Aim of the task> Check every line of the data below for "beside". Copy each one that has it.

[Items from a data source]
_ _ _ _ _
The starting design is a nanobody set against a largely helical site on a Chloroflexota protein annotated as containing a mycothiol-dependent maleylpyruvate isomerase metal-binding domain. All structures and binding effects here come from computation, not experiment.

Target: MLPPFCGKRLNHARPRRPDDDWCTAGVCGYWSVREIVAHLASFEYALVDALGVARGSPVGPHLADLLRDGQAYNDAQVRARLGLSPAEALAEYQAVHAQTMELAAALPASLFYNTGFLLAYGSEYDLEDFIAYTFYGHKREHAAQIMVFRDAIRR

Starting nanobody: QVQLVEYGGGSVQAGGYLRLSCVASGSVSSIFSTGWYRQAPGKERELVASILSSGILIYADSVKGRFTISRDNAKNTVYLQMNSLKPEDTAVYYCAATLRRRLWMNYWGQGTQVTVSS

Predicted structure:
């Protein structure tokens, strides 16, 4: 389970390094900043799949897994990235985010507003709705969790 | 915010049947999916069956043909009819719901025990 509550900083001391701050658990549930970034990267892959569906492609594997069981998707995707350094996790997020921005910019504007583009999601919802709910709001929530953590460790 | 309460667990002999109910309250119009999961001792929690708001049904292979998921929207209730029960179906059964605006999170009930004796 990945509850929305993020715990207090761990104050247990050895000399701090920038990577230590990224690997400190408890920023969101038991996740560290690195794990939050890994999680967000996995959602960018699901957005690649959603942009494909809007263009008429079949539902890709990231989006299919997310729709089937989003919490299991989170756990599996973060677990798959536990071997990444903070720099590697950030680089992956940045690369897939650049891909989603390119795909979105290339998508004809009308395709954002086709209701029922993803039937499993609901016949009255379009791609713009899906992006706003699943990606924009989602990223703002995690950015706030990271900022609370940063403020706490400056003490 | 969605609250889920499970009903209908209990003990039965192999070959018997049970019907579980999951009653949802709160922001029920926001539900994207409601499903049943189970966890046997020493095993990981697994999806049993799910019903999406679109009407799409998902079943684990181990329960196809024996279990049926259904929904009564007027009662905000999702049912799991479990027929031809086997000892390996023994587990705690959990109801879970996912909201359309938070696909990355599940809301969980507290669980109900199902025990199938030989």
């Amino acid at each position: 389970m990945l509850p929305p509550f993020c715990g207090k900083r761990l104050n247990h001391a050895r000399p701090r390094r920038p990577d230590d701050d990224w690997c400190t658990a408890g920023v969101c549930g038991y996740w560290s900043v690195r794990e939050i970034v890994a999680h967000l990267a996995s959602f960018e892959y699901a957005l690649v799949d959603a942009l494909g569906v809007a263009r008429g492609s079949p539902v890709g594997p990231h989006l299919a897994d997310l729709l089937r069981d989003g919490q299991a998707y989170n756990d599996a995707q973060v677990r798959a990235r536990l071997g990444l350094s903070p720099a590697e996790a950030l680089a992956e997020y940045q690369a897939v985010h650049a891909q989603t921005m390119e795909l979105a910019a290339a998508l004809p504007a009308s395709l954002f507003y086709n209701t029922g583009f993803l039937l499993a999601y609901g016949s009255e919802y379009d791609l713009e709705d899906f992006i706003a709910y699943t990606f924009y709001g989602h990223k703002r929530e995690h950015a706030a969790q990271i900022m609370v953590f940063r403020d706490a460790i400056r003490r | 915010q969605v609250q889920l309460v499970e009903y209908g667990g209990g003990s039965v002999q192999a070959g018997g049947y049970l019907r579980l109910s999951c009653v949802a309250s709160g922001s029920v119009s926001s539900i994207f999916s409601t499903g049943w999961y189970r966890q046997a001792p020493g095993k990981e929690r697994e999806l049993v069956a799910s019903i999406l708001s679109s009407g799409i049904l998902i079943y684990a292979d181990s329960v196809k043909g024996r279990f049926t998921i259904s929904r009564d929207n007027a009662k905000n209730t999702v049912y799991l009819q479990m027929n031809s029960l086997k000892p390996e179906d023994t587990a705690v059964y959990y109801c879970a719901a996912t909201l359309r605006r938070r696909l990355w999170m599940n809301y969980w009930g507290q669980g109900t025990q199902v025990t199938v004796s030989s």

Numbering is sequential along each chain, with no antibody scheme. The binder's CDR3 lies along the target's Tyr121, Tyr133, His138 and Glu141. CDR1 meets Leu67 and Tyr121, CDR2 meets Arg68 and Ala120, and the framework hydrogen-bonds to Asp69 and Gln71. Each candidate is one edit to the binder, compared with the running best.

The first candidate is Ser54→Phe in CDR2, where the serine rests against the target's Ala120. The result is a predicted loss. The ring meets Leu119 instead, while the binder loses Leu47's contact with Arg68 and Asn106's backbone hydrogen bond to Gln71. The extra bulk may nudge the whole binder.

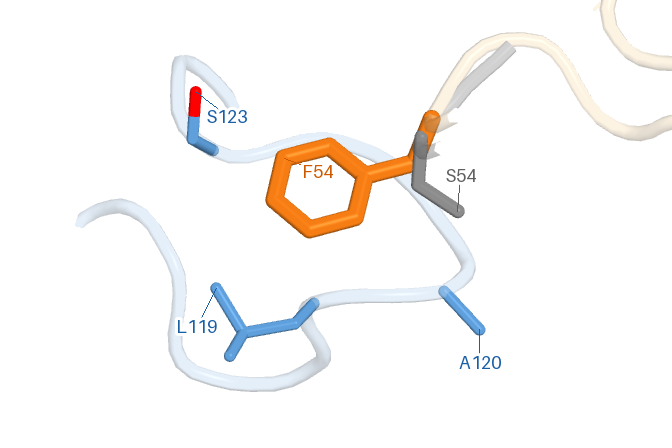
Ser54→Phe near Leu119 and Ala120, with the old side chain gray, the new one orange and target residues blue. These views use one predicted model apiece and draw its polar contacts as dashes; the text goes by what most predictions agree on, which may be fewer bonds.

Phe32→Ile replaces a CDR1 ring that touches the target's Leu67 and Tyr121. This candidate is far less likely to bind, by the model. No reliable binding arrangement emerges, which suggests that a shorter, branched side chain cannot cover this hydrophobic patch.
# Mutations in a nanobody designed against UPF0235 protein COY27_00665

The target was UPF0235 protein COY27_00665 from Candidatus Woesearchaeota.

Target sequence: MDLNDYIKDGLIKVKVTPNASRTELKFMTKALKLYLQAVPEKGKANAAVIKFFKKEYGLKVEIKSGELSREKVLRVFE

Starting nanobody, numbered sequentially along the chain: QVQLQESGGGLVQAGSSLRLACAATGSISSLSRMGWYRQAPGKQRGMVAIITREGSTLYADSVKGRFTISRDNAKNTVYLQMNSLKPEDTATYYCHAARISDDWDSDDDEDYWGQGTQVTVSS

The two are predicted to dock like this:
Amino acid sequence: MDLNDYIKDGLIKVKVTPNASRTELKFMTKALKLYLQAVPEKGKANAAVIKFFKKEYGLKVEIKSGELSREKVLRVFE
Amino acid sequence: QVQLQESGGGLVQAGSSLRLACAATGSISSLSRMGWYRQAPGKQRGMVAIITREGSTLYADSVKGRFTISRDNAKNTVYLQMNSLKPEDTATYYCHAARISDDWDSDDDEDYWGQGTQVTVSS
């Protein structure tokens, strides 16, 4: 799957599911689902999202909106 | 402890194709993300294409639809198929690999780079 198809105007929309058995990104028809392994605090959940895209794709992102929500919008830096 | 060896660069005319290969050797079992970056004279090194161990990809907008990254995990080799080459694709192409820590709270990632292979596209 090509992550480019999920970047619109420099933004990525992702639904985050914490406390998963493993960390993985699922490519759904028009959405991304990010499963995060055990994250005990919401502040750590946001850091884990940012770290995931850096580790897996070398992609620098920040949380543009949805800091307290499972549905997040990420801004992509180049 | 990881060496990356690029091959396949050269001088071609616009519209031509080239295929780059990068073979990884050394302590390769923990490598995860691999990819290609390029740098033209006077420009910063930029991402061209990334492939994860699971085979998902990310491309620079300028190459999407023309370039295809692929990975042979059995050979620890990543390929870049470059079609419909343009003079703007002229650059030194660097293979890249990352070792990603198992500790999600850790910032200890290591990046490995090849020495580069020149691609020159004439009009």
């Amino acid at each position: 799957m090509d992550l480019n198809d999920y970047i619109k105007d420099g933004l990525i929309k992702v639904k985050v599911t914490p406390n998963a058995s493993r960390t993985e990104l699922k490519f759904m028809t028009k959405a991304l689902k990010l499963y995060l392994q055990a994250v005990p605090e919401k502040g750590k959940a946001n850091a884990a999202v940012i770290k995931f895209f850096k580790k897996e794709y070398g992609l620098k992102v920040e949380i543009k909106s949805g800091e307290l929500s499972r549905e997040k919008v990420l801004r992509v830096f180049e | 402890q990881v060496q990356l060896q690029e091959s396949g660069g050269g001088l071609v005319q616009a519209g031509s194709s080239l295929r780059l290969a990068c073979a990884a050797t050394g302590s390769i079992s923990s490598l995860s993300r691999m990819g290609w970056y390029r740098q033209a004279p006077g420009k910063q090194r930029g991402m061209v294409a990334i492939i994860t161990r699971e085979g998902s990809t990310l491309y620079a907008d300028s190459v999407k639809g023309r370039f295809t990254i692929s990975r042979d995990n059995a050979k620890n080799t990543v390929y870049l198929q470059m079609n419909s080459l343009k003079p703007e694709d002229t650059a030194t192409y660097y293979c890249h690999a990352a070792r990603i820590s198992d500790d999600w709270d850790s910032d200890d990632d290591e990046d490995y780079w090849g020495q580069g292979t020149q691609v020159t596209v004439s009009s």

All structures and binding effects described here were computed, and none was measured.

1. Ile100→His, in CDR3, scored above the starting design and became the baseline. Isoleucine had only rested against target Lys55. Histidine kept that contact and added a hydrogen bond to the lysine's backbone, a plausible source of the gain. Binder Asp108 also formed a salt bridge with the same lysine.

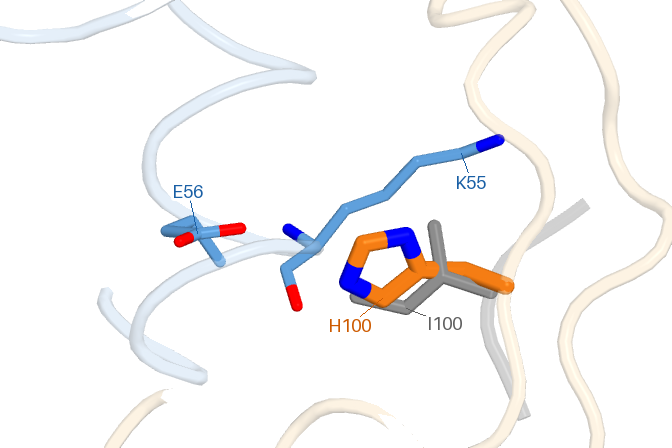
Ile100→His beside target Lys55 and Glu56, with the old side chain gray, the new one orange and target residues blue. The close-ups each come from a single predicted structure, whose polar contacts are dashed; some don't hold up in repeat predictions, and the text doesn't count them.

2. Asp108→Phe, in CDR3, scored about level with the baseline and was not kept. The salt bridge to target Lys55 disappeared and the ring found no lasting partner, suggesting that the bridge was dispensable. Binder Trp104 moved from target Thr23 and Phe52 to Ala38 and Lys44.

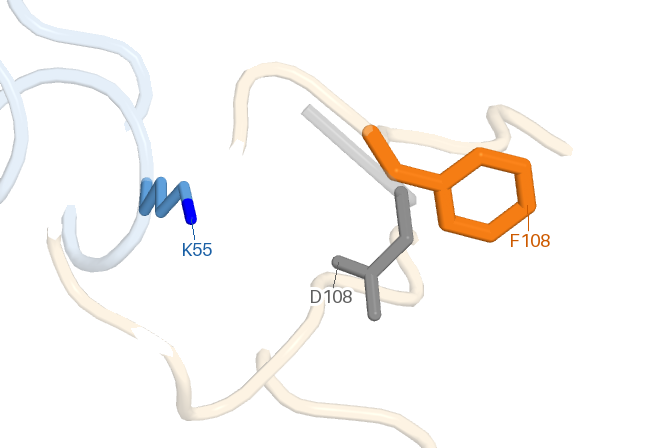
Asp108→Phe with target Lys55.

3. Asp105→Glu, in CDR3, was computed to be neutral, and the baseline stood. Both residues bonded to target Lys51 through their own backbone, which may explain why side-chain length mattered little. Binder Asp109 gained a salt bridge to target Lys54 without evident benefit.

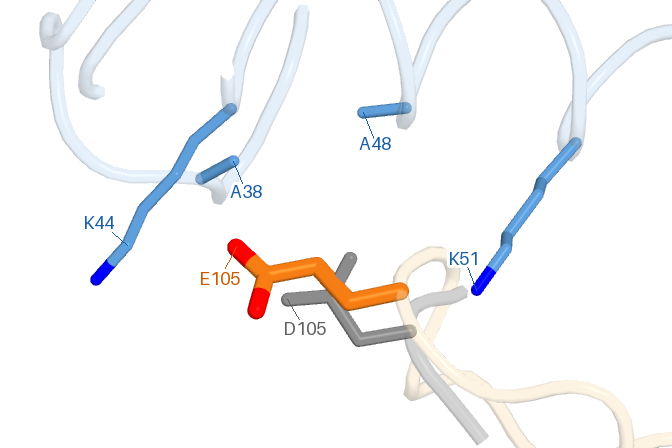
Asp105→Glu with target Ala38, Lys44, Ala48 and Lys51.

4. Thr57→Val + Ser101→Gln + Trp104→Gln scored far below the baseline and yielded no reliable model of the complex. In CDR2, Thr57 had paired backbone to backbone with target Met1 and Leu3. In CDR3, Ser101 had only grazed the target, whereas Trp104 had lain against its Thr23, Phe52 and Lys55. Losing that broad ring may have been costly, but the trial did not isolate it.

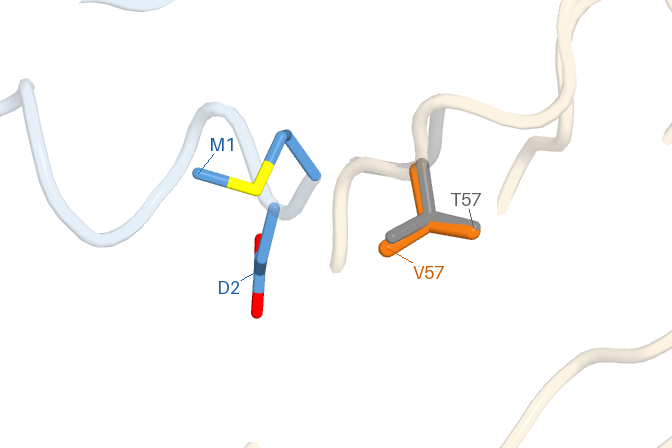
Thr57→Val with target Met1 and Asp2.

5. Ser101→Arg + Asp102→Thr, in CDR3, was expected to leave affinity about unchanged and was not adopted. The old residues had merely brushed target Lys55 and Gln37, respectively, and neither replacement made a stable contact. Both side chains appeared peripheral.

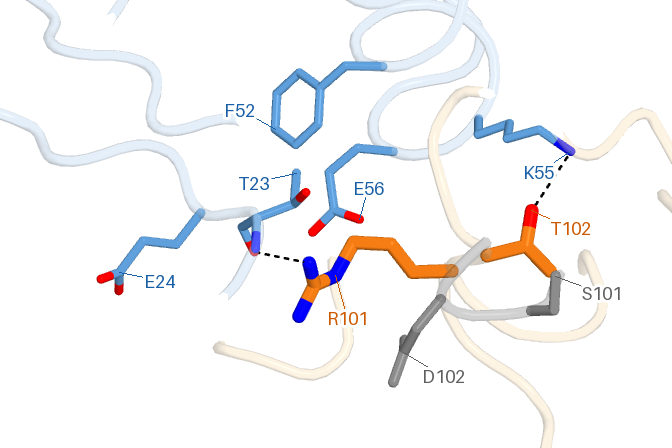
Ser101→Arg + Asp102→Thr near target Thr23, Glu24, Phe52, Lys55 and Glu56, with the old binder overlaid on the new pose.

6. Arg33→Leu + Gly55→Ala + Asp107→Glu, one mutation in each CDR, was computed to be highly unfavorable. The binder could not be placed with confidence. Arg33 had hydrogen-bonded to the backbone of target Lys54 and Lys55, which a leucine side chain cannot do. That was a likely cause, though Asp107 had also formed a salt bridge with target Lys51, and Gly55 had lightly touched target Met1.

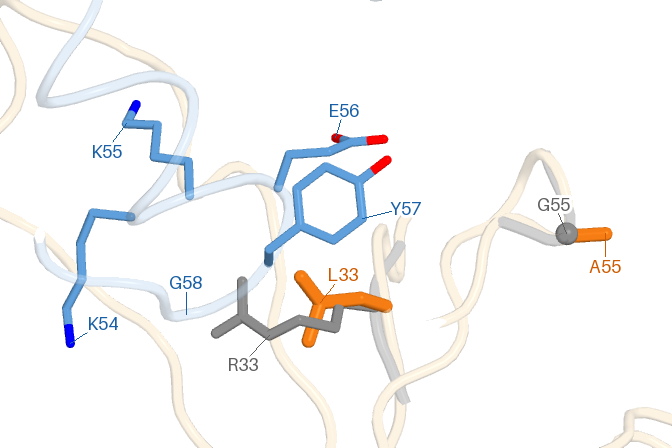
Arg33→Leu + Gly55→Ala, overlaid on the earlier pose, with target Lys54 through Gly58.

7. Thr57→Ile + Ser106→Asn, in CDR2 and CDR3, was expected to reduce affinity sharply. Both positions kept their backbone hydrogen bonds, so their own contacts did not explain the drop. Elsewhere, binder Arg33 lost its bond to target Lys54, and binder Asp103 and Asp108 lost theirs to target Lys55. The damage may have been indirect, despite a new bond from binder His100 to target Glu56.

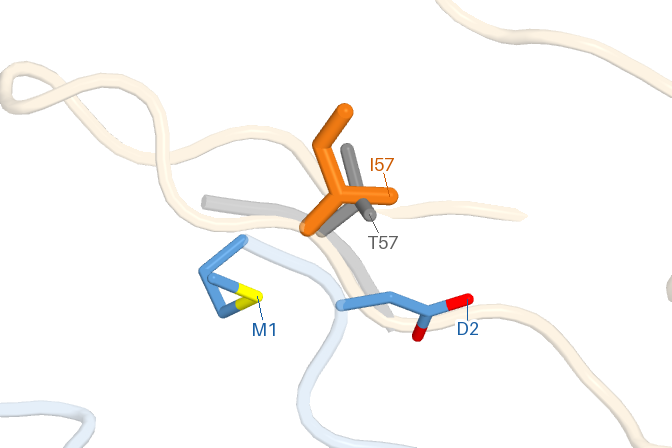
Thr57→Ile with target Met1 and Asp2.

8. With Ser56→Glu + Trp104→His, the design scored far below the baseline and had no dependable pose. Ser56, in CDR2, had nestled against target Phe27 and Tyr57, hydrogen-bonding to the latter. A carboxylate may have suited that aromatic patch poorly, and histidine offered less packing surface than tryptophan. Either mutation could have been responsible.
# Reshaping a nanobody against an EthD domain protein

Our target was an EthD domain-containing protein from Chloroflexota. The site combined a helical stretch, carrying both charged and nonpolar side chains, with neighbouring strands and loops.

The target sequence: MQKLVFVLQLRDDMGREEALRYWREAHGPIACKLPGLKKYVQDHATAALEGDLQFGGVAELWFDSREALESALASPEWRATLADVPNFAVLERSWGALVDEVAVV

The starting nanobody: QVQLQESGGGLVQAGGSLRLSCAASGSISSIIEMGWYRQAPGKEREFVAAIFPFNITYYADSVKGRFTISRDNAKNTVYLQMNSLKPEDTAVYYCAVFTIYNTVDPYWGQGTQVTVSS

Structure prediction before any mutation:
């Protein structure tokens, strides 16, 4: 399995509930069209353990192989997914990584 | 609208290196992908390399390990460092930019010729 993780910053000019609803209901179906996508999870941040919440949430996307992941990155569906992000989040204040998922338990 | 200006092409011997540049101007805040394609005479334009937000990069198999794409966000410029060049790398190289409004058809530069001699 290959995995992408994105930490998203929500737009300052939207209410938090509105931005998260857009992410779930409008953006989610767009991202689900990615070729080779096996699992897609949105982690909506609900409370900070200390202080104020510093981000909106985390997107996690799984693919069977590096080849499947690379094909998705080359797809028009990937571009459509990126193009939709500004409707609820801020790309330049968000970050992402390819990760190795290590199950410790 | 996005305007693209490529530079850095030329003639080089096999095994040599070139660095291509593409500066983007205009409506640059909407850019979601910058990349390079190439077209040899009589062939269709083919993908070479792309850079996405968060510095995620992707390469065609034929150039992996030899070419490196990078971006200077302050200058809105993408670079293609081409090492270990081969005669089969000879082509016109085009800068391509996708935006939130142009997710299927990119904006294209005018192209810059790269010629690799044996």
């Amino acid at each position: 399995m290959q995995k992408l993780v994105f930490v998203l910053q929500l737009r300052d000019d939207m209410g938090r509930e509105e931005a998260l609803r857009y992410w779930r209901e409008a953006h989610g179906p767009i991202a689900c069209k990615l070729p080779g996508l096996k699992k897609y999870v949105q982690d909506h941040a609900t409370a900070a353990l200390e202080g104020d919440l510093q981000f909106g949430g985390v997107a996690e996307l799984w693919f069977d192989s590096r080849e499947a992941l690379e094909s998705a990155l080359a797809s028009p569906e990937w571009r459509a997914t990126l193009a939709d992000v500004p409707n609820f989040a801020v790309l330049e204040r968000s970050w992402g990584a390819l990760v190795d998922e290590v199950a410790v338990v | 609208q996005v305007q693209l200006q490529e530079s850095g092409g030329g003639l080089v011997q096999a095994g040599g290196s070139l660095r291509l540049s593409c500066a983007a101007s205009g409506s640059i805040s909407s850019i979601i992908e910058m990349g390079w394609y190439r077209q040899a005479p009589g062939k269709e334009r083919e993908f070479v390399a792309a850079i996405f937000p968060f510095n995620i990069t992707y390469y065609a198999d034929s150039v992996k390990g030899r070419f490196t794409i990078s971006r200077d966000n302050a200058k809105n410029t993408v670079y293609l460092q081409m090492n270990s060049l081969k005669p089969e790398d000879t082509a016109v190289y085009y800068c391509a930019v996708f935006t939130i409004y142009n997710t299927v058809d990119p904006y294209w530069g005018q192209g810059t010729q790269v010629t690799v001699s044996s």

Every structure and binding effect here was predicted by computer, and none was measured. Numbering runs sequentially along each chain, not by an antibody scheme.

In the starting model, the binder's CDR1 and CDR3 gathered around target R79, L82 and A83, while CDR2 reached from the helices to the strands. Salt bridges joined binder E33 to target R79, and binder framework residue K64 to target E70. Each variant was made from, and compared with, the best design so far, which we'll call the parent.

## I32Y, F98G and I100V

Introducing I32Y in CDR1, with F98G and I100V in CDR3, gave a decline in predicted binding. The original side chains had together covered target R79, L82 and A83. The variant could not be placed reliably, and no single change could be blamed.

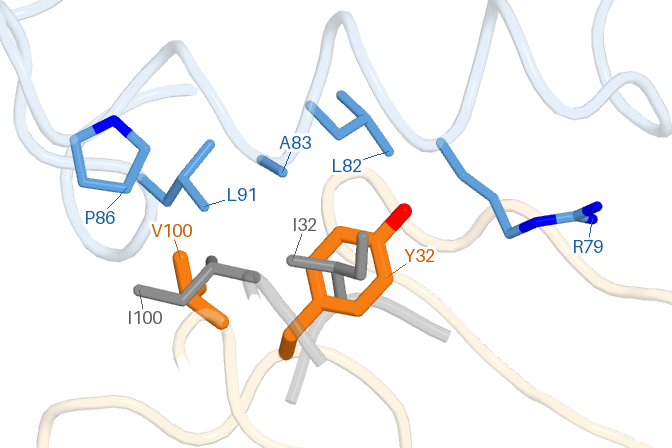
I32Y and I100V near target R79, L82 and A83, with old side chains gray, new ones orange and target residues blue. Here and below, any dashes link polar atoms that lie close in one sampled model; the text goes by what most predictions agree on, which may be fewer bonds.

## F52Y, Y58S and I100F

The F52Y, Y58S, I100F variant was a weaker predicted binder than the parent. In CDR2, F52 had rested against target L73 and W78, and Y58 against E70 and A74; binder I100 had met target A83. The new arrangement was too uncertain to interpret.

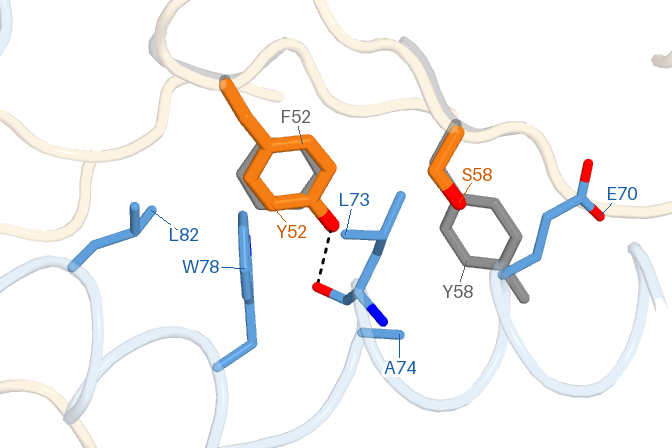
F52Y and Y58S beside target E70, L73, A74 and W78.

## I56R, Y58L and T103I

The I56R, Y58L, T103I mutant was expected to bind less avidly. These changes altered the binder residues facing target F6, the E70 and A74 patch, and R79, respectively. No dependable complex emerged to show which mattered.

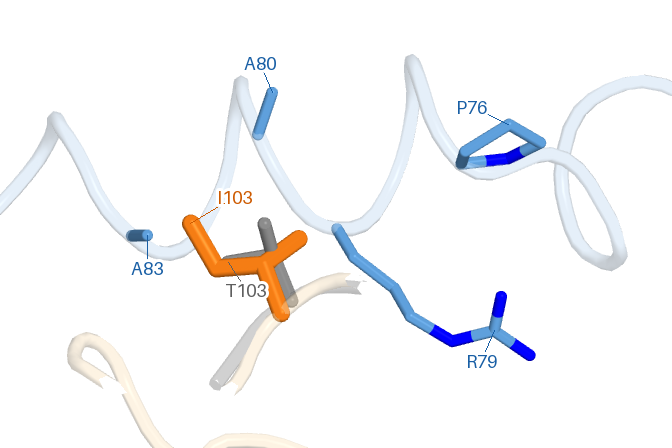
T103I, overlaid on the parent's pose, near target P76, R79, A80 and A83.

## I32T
_ _ _ _ _
Task result>
Ile100→His beside target Lys55 and Glu56, with the old side chain gray, the new one orange and target residues blue. The close-ups each come from a single predicted structure, whose polar contacts are dashed; some don't hold up in repeat predictions, and the text doesn't count them.
F52Y and Y58S beside target E70, L73, A74 and W78.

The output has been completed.